Artikel 1 Begripsbepalingen

In deze verordening wordt (mede) verstaan onder:

  • a.

    wet:

    de Wet op de kansspelen;

  • b.

    speelautomaat:

    een toestel, ingericht voor de beoefening van een spel, dat bestaat uit een door de speler in werking gesteld mechanisch, elektrisch of elektronisch proces, waarbij het resultaat kan leiden tot de middellijke of onmiddellijke uitkering van prijzen of premies, daaronder begrepen het recht om gratis verder te spelen;

  • c.

    behendigheidsautomaat:

    een speelautomaat waarvan:

    • 1.

      het spelresultaat uitsluitend kan leiden tot een verlengde speelduur of het recht op gratis spellen, en

    • 2.

      het proces, ook nadat het in werking is gesteld, door de speler kan worden be?nvloed en het geheel of vrijwel geheel van zijn inzicht en behendigheid bij het gebruik van de daartoe geboden middelen afhangt of en in welke mate de speelduur verlengd of het recht op gratis spellen verkregen wordt;

  • d.

    kansspelautomaat:

    een speelautomaat die geen behendigheidsautomaat is;

  • e.

    speelautomatenhal:

    een inrichting, bestemd om het publiek gelegenheid te geven een spel door middel van speelautomaten te beoefenen, als bedoeld in artikel 30c, eerste lid, onder c, van de wet;

  • f.

    ondernemer:

    de natuurlijke of rechtspersoon die de speelautomatenhal exploiteert;

  • g.

    beheerder:

    degene die met het dagelijks toezicht en de onmiddellijke leiding in de speelautomatenhal is belast;

  • h.

    openbare weg:

    alle voor het openbaar rij- of ander verkeer openstaande wegen of paden, daaronder begrepen de daarin gelegen bruggen en duikers, de tot die wegen of paden behorende bermen en zijkanten, alsmede kampeerplaatsen en de aan de wegen of paden liggende en als zodanig aangeduide parkeerterreinen.

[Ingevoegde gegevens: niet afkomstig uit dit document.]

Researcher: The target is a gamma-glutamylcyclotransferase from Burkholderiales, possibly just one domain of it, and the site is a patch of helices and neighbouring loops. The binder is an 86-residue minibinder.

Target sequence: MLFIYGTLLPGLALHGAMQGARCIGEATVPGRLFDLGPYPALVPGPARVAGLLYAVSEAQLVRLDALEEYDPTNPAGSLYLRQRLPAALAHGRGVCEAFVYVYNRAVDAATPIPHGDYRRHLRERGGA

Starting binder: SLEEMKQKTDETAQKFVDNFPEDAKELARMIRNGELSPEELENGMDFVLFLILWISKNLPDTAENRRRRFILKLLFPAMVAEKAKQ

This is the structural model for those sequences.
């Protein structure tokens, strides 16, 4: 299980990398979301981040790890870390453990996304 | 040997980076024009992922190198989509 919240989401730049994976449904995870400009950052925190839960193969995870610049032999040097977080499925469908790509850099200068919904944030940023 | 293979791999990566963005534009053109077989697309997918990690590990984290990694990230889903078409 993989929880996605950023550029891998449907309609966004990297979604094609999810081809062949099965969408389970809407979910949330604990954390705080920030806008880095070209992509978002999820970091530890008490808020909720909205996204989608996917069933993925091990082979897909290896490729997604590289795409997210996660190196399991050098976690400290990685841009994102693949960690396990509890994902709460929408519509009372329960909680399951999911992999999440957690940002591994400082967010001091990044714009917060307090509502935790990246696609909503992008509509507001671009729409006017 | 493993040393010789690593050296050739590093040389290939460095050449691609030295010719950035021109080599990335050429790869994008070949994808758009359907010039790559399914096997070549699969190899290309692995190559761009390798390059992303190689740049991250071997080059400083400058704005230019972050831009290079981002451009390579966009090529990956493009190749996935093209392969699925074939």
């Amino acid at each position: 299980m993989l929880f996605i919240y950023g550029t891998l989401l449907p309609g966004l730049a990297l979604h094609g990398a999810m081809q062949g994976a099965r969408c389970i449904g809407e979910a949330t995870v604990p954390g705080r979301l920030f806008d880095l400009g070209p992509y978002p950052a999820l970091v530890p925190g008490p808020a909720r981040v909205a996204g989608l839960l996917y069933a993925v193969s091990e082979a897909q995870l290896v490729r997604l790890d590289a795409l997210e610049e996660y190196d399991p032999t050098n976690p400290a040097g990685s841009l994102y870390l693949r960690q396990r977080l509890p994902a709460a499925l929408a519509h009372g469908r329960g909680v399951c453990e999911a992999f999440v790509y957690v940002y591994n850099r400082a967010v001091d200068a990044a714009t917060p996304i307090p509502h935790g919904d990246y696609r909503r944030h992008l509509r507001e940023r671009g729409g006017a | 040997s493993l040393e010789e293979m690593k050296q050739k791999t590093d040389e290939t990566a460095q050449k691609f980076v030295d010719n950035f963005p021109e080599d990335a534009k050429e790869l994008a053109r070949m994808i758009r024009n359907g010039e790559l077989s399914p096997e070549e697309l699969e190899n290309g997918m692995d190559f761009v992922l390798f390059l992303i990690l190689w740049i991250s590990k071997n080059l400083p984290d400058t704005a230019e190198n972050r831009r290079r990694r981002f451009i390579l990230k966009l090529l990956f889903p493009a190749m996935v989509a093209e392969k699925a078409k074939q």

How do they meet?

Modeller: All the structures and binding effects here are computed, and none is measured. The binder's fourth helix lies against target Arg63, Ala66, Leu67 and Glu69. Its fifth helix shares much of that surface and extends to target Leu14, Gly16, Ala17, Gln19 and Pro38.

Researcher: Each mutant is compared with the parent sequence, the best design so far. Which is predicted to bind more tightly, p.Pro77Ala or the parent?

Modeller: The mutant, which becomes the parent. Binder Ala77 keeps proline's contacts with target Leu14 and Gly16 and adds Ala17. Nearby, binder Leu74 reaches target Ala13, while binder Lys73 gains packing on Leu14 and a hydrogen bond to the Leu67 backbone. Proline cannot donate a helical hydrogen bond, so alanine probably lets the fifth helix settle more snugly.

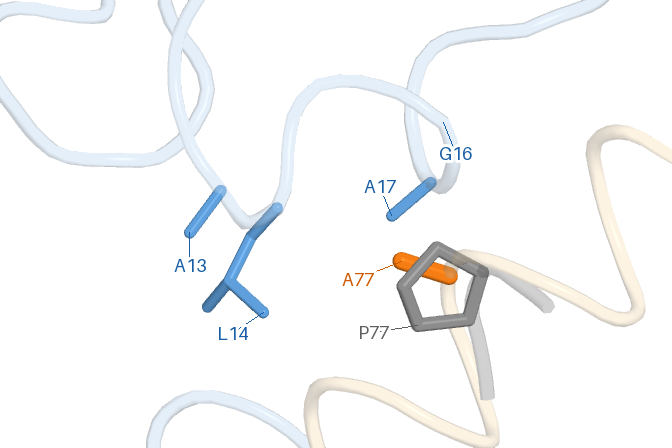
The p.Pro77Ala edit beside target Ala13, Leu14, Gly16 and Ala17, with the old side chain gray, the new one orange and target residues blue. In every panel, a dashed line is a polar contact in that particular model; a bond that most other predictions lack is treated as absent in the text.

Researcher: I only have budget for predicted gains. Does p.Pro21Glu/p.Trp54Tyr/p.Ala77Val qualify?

Artikel 2 Vergunningplicht

  • 1. Het is verboden zonder vergunning van de burgemeester een speelautomatenhal te vestigen of te exploiteren.

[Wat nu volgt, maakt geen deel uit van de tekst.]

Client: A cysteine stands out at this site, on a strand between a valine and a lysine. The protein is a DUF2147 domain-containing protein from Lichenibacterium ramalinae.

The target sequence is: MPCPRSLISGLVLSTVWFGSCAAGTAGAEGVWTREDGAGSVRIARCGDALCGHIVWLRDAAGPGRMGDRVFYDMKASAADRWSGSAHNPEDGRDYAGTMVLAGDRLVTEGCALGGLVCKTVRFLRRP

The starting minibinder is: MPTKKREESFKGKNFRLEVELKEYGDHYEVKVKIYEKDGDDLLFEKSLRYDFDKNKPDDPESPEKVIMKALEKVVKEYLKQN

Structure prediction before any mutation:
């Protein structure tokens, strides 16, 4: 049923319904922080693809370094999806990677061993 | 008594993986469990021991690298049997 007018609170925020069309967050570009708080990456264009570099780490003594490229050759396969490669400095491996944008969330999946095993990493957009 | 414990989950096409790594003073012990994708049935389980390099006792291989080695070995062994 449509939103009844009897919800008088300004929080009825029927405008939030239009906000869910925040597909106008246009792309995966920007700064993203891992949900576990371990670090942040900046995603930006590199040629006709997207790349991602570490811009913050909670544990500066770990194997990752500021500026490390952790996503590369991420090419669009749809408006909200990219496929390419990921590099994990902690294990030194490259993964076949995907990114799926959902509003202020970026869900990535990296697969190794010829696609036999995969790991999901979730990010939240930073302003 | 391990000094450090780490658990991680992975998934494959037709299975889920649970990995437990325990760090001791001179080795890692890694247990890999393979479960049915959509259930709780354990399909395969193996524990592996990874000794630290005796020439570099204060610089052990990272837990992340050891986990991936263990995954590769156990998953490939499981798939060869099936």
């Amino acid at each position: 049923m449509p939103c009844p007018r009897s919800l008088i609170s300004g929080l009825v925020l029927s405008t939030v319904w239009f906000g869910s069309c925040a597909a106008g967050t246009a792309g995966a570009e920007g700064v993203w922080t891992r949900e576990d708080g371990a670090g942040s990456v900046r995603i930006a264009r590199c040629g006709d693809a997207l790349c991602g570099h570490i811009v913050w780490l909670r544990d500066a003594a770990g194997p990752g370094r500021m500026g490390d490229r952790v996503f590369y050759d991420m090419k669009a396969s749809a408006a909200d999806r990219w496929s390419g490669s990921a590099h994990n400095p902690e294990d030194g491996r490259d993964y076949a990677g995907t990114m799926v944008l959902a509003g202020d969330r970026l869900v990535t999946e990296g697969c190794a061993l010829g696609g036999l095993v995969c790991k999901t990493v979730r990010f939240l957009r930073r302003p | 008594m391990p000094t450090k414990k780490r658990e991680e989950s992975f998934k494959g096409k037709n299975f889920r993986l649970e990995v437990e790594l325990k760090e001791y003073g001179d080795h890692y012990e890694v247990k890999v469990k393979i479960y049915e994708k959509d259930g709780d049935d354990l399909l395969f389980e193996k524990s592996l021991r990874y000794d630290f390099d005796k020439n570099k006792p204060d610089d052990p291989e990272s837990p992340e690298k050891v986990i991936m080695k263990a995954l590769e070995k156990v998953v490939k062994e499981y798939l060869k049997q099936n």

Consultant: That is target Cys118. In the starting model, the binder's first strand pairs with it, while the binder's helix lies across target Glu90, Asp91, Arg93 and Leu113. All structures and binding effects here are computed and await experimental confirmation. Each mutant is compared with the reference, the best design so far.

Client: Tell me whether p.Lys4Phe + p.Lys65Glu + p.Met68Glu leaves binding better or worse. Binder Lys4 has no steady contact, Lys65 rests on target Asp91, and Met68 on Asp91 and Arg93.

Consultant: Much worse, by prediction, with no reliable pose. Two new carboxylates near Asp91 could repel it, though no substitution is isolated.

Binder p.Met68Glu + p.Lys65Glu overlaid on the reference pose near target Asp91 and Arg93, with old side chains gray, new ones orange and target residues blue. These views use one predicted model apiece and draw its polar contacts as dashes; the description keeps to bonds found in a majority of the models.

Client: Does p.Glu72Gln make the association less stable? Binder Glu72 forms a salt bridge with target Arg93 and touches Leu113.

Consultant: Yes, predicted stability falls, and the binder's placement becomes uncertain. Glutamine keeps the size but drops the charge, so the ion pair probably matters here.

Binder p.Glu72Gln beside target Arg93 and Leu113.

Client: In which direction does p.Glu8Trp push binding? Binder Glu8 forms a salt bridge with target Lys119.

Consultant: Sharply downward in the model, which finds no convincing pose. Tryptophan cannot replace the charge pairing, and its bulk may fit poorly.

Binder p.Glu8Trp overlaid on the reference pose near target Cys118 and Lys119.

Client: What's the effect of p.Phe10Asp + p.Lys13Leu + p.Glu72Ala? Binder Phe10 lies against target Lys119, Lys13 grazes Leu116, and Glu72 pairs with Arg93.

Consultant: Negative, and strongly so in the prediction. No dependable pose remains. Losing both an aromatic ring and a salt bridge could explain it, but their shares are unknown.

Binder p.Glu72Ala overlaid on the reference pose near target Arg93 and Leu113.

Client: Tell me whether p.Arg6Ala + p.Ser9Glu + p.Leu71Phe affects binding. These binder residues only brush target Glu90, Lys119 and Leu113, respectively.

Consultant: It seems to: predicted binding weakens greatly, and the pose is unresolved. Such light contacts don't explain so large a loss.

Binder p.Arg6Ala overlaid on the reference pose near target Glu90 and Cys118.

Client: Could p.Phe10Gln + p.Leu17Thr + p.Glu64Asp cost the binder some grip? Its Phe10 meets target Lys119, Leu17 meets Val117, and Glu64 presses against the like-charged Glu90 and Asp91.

    De burgemeester kan voor maximaal 1 speelautomatenhal een vergunning verlenen en dan uitsluitend voor het deel van de gemeente dat op de bij deze verordening behorende kaart is aangegeven.

  • 2. Paragraaf 4.1.3.3 van de Algemene wet bestuursrecht is niet van toepassing op een aanvraag om een vergunning als bedoeld in het eerste lid.

Artikel 3 Over te leggen gegevens

De ondernemer dient de vergunning aan te vragen onder overlegging van:

  • a.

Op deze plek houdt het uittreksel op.